ASSIGNED TASK ▸
Copy every line of the entries that includes the word "bacterial".

EXERCISE MATERIAL ▸
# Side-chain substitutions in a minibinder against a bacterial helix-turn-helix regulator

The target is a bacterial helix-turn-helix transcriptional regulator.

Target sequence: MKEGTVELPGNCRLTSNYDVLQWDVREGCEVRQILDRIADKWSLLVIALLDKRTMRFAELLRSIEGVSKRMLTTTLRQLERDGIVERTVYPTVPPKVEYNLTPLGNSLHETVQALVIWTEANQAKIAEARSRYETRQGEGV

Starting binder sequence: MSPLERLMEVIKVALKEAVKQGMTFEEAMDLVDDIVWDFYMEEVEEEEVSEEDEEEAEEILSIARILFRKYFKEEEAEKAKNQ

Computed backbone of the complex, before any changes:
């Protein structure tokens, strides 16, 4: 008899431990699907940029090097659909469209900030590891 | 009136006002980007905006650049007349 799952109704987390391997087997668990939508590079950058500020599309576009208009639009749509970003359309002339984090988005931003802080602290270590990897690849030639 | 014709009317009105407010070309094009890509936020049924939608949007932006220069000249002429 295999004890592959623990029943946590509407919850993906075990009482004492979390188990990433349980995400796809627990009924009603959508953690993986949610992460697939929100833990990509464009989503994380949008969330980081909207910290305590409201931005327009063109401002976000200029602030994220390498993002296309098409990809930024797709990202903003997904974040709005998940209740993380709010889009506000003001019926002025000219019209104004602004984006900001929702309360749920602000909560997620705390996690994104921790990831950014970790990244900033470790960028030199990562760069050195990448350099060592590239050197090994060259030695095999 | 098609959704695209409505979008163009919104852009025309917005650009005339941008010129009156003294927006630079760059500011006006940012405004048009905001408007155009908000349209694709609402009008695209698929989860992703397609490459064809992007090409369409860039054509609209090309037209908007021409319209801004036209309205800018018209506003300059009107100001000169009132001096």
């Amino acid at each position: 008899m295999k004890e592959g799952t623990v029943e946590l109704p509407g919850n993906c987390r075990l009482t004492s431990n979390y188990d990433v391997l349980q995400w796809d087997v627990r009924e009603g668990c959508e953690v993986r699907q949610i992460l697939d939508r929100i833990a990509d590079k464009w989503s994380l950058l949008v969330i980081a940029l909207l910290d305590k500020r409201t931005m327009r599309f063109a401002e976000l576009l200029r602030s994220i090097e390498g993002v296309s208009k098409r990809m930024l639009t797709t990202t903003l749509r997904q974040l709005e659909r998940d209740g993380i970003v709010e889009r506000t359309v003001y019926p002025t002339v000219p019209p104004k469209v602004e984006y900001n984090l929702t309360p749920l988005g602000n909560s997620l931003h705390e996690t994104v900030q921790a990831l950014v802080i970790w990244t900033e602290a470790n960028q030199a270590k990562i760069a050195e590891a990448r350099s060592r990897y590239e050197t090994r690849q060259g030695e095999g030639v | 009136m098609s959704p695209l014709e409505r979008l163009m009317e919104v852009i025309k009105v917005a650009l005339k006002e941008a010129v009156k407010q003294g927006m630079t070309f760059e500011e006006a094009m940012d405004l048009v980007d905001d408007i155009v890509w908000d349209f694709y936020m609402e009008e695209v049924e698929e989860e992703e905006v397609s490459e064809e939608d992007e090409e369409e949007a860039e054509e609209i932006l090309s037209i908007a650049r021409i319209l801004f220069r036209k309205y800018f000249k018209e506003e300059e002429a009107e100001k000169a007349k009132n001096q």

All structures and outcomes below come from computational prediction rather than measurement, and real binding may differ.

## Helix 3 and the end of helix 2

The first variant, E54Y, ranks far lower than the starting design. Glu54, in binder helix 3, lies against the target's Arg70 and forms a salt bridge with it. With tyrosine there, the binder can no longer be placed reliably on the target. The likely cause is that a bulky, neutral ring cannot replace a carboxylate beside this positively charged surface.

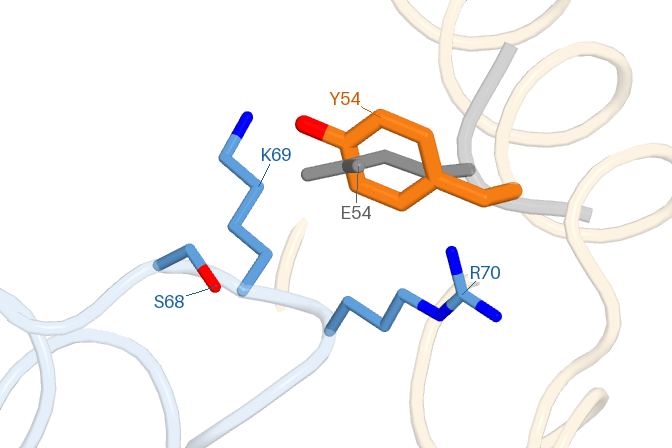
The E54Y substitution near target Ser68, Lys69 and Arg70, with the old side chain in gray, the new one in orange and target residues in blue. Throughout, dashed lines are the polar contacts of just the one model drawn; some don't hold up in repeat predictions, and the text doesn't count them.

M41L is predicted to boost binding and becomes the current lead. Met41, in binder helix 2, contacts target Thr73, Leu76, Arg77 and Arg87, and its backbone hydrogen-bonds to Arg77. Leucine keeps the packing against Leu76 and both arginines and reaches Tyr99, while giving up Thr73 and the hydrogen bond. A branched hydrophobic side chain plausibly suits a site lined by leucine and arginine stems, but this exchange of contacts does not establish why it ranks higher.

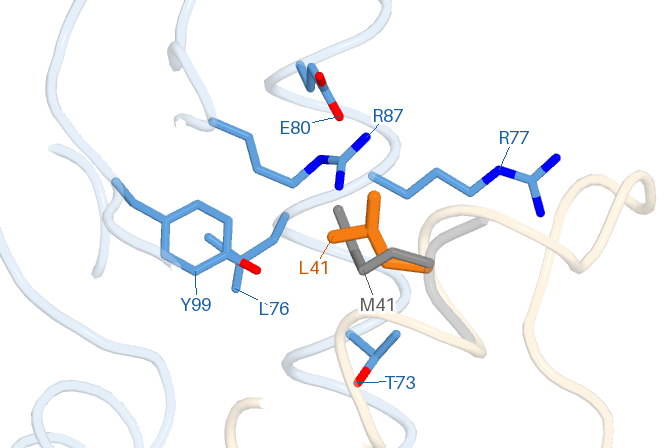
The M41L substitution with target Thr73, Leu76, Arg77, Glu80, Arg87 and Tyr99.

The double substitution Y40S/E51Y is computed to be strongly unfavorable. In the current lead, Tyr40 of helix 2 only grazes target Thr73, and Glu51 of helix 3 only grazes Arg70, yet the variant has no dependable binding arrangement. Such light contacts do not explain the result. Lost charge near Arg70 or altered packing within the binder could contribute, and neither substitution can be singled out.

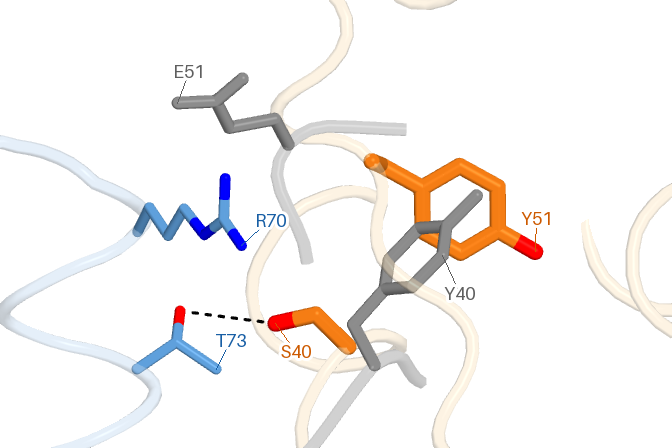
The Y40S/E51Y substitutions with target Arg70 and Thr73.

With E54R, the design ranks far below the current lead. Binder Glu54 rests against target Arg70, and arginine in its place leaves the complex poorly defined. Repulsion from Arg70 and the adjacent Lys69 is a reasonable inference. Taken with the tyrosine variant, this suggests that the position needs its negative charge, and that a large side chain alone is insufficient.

SOLUTION FOR THIS EXERCISE ▸
# Side-chain substitutions in a minibinder against a bacterial helix-turn-helix regulator
The target is a bacterial helix-turn-helix transcriptional regulator.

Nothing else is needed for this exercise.